Rank-and-file union of Milwaukee County bus drivers approves 'bus ranger' proposal
MILWAUKEE (CBS 58) -- Milwaukee County Transit System buses could get new security, so-called "bus rangers" to keep an eye on passengers for bus drivers.
The union representing rank-and-file transit workers supports the idea.
Members of ATU Local 998 say when they head out on these buses, they never know what's going to happen.
That's why they say if, and when, something does happen, they want fast and reliable protection.
"As I was getting off the bus for my break, he pulled an axe on me!" said ATU Local 998 Vice President Michael Brown.
Brown says when that happened, he called the security company the county currently contracts with, and he waited and waited some more.
"Thirty-five minutes seemed like an hour," said Brown, recalling the wait.
Eventually, police were on the scene to help.
"Allied Security still wasn't there.

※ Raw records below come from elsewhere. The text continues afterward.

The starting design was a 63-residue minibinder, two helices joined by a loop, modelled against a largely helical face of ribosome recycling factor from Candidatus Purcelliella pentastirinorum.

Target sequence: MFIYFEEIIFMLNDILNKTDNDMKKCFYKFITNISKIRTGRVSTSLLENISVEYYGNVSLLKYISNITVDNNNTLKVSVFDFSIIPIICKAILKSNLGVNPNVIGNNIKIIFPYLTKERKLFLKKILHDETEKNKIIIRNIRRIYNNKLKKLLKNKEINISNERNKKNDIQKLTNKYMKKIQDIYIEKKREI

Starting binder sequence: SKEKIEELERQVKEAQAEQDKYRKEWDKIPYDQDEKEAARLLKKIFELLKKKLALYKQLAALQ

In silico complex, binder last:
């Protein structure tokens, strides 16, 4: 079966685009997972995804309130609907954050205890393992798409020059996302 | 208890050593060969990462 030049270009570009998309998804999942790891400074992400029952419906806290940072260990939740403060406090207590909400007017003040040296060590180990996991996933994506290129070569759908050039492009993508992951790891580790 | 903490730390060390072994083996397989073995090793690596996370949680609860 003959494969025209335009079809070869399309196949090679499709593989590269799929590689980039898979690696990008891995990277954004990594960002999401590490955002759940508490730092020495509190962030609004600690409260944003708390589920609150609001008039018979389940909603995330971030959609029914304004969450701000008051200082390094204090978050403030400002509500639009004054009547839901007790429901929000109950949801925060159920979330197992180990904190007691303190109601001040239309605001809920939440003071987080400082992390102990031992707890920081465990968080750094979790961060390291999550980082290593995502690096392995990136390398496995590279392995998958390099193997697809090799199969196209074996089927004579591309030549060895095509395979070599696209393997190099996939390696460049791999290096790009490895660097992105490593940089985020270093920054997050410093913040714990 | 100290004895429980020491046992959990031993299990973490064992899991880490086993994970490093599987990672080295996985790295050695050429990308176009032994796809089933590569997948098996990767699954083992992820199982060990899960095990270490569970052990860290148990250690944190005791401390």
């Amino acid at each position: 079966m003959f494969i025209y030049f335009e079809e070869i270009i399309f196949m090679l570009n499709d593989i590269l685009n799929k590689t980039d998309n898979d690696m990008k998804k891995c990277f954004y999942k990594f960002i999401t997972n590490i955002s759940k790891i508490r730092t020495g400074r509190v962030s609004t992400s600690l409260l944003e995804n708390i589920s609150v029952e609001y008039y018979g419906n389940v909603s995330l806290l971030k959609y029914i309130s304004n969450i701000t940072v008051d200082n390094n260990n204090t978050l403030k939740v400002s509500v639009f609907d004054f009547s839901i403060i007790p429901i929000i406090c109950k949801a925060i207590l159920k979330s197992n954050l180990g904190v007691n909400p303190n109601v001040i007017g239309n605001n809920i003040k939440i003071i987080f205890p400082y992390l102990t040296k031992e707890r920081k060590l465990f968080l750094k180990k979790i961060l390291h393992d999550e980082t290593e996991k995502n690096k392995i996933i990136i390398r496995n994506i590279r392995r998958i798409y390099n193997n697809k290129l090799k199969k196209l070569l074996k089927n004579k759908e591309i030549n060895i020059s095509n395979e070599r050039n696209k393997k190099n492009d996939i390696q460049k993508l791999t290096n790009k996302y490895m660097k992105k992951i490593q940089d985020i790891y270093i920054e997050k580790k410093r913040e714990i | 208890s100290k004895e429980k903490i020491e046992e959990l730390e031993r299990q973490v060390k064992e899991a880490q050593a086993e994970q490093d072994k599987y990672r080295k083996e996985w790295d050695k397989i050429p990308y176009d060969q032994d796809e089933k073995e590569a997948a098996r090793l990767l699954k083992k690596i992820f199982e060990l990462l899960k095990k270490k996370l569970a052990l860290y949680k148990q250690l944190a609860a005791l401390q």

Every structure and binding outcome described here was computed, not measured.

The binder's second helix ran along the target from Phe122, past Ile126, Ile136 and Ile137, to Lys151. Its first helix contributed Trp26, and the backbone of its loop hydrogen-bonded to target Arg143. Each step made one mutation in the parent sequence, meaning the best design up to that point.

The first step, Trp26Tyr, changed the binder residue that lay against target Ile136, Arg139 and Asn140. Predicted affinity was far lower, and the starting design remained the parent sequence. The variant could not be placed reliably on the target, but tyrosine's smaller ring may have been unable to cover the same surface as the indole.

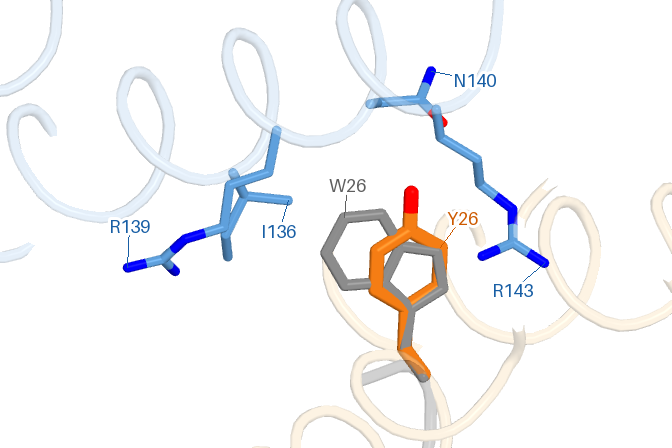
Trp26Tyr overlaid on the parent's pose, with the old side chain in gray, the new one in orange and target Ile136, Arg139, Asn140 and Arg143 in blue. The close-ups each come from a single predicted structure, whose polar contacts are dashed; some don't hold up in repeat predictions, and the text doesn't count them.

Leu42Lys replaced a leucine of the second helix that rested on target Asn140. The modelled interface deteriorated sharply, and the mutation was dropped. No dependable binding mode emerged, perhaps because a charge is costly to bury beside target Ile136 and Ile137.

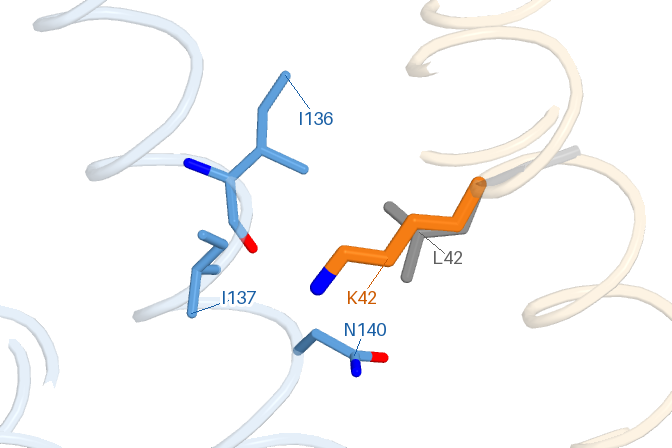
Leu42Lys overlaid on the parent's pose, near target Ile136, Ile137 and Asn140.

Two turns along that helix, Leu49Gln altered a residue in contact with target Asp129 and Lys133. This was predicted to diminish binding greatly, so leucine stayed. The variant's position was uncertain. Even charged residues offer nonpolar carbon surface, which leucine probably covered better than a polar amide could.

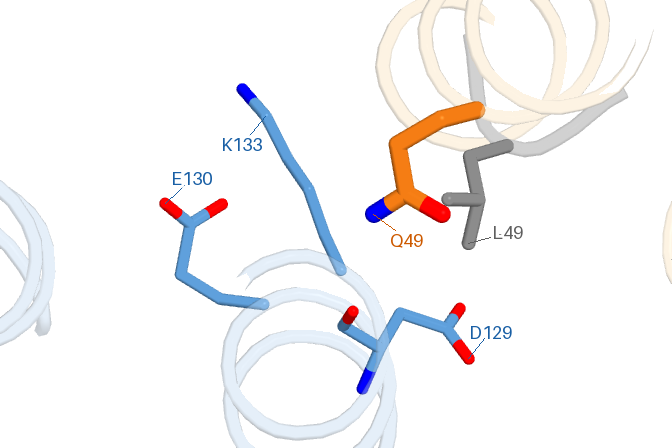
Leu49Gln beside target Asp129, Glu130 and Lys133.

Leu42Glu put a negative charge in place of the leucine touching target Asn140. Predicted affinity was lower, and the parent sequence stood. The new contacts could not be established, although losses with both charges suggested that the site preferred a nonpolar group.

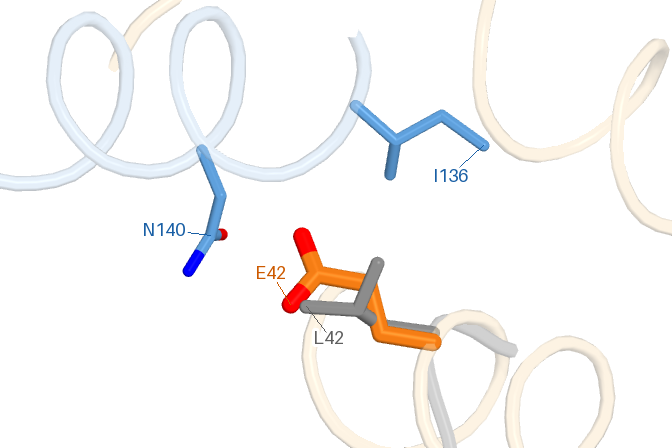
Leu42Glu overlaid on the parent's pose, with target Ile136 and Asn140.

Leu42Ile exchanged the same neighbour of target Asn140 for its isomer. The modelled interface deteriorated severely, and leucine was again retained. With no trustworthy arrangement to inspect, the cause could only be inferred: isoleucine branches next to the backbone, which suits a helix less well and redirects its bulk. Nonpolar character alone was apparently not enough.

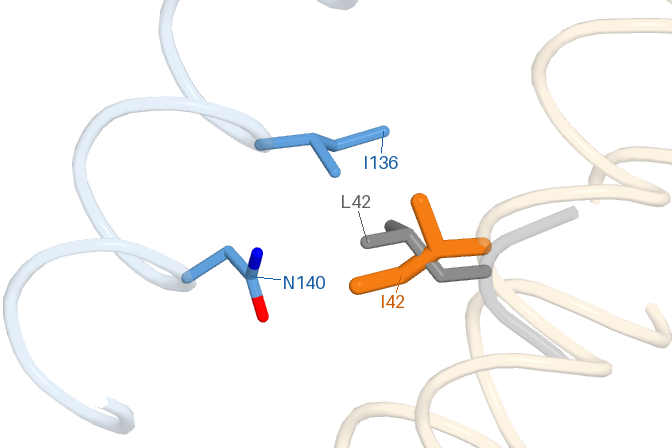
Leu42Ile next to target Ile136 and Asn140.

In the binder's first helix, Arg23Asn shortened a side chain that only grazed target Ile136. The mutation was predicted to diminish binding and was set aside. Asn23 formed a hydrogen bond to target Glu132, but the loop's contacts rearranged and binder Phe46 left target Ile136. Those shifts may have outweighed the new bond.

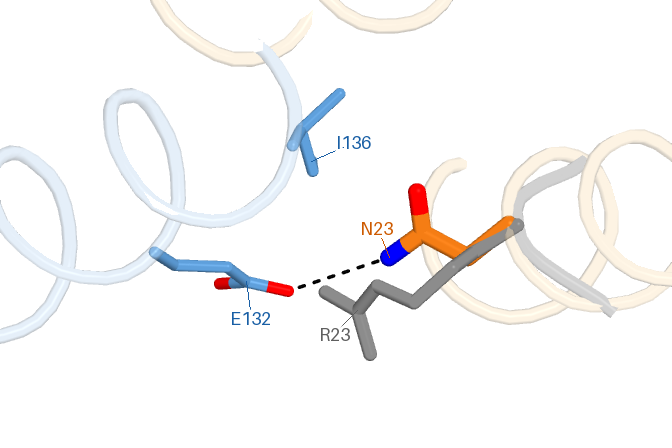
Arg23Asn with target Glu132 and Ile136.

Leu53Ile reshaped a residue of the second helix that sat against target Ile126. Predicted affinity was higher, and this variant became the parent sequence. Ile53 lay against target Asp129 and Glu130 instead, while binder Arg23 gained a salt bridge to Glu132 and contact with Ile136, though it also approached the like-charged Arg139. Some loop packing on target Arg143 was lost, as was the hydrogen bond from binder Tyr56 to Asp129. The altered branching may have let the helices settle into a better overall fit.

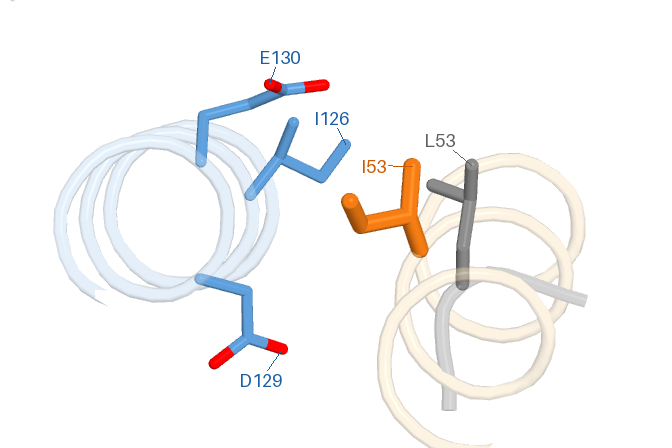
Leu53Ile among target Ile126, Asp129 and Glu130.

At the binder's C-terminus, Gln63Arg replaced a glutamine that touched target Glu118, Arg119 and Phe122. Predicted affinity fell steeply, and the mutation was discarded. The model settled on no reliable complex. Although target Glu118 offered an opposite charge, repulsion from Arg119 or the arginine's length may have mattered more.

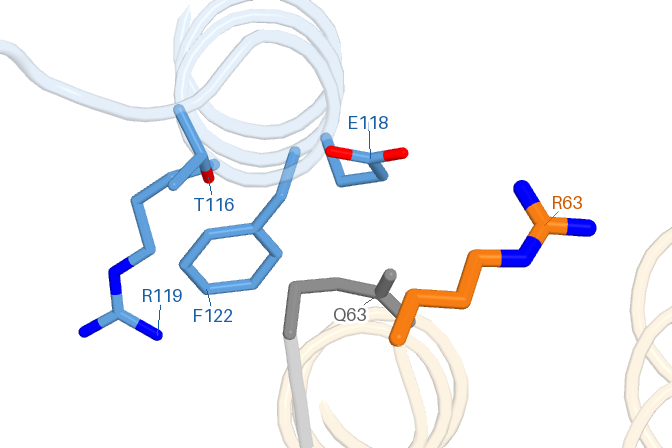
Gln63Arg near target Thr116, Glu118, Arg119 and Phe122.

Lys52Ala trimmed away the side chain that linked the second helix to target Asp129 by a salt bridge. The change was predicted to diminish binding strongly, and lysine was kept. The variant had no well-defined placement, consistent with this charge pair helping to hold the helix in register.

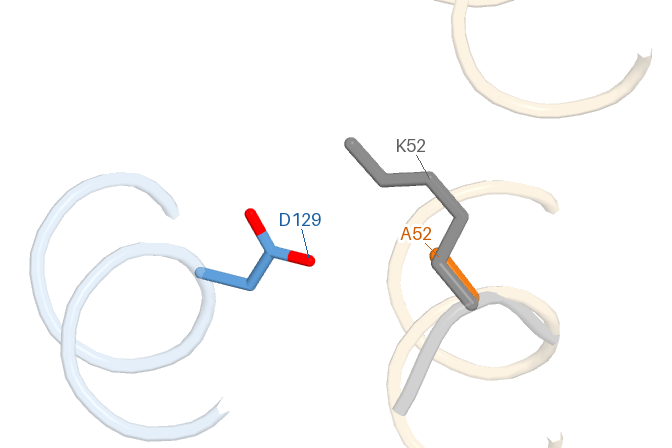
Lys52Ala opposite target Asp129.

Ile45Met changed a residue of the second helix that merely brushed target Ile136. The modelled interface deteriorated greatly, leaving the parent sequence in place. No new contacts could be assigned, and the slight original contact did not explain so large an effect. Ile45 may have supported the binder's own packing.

They got there when they were taking him off to jail, and then security arrives," said Brown.
Brown says this proposal comes at a time when there have been more attacks and harassment on buses than ever since the COVID-19 pandemic, which is why they've put their support behind this proposal.
The County Board Safety and Security Task Force's proposal would establish unarmed bus rangers, similar to park rangers, who could respond to these calls quickly with de-escalation tactics.
They could even write citations and tickets, something current security can't do.
Brown says that means he can keep his mind on his job and be safer.
"When you're driving that bus, you're sitting behind a seat, and now you've got to worry about safety out here," said Brown.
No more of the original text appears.